### ABOUT THIS EXERCISE
Give only the number of lines below that contain the word "Amino".

(Dataset items)
<<<<

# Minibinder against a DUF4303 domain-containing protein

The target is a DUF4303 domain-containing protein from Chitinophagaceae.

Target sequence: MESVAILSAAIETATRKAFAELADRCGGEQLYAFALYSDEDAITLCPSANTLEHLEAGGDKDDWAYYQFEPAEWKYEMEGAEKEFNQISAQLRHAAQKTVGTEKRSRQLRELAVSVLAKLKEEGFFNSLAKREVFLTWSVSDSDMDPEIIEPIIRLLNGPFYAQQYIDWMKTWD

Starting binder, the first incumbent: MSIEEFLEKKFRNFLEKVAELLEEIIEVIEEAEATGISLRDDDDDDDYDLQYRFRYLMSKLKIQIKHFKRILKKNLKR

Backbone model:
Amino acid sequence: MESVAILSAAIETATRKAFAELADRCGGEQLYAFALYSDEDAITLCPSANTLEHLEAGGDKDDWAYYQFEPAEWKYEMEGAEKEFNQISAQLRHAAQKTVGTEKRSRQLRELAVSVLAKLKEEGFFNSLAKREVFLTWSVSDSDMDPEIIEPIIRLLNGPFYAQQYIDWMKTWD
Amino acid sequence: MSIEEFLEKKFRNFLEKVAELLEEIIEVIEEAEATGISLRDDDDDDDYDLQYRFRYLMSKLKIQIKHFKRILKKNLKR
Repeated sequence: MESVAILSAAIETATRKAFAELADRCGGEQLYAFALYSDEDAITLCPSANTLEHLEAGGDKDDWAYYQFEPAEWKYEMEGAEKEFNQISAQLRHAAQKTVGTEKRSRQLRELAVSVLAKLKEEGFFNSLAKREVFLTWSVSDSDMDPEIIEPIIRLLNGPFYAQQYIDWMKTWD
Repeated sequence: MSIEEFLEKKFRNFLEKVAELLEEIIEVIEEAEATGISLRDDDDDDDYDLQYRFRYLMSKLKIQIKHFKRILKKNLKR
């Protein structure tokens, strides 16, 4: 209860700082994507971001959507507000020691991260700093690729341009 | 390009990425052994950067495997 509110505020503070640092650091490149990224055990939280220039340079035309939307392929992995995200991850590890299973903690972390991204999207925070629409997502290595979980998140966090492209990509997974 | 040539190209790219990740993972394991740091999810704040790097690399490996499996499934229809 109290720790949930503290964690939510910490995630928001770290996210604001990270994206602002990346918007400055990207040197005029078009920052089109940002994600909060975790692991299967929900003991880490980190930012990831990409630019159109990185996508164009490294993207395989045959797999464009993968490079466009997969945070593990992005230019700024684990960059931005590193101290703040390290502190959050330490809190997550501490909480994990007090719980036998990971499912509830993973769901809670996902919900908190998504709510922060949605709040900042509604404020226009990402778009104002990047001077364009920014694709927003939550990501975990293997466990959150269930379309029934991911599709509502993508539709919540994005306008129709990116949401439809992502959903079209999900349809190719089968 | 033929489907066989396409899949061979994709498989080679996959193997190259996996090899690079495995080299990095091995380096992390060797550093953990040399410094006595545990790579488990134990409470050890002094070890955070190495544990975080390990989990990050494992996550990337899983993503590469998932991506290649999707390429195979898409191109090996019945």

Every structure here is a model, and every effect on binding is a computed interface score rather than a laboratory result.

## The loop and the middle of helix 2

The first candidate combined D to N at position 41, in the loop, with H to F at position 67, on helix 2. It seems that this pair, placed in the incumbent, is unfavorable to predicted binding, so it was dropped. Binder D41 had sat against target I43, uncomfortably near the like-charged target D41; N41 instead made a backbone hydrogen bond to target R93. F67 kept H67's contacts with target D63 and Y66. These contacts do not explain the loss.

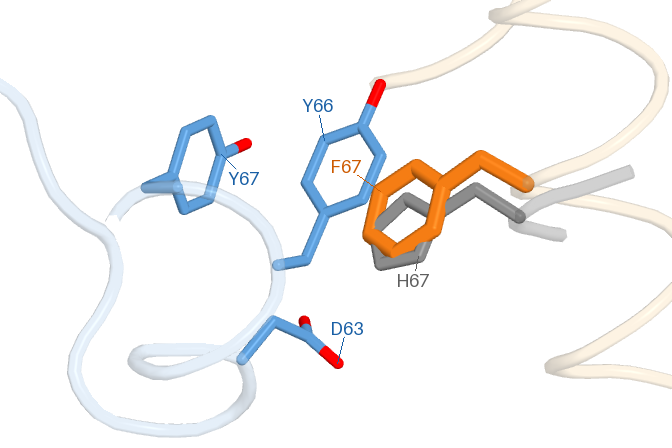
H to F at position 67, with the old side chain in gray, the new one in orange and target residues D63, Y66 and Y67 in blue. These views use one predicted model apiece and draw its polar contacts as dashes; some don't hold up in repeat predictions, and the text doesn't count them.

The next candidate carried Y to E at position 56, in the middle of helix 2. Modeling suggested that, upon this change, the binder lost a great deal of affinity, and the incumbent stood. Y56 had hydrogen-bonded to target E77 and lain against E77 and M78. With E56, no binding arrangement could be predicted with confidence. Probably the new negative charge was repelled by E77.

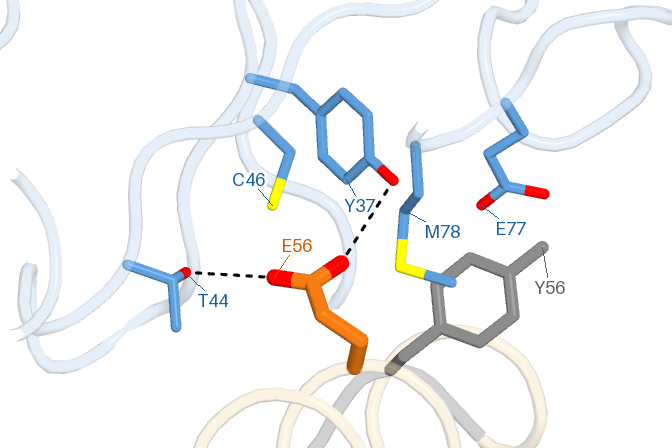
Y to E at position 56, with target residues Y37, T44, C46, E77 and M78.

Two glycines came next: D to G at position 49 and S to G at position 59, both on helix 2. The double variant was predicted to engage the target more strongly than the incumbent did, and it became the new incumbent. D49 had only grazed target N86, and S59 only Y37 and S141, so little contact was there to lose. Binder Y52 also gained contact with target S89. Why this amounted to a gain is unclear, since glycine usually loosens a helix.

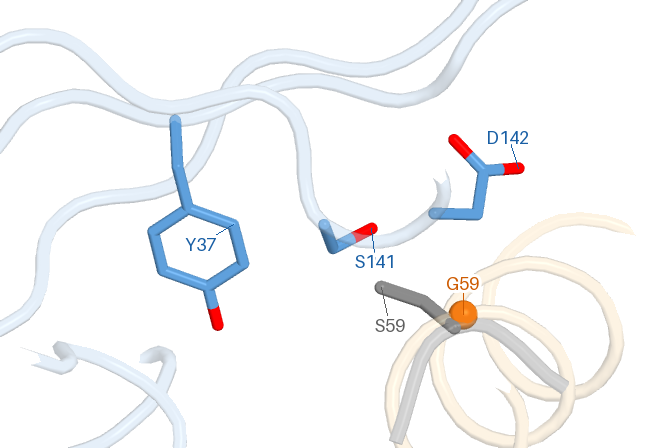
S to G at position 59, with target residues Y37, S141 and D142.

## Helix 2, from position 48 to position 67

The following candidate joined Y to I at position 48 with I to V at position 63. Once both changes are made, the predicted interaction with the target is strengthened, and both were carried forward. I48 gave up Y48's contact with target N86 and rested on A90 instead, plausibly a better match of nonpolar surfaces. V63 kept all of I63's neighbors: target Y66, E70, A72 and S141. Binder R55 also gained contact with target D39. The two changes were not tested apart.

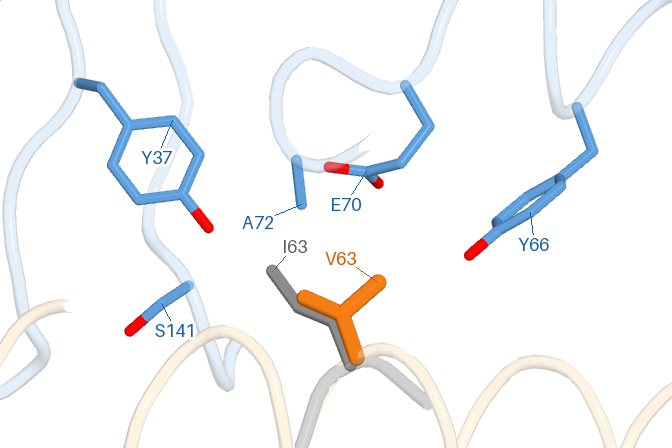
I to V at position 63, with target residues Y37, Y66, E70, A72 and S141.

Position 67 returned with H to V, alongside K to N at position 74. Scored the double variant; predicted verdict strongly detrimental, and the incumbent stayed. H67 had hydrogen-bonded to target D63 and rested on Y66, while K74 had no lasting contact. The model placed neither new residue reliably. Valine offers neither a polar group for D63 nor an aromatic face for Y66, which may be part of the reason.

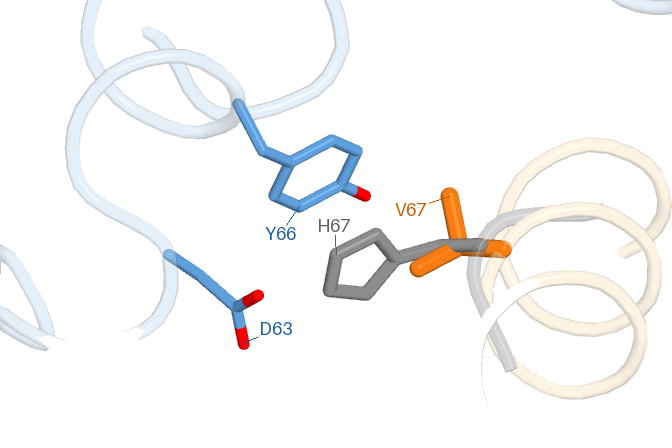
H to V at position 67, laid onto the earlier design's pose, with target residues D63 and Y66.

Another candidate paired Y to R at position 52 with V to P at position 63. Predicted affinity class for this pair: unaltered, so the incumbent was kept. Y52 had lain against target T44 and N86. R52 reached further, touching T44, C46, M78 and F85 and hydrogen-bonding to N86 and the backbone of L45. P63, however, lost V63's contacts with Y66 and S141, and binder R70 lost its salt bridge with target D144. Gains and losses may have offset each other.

>>>>

### SOLUTION FOR THIS PROBLEM
2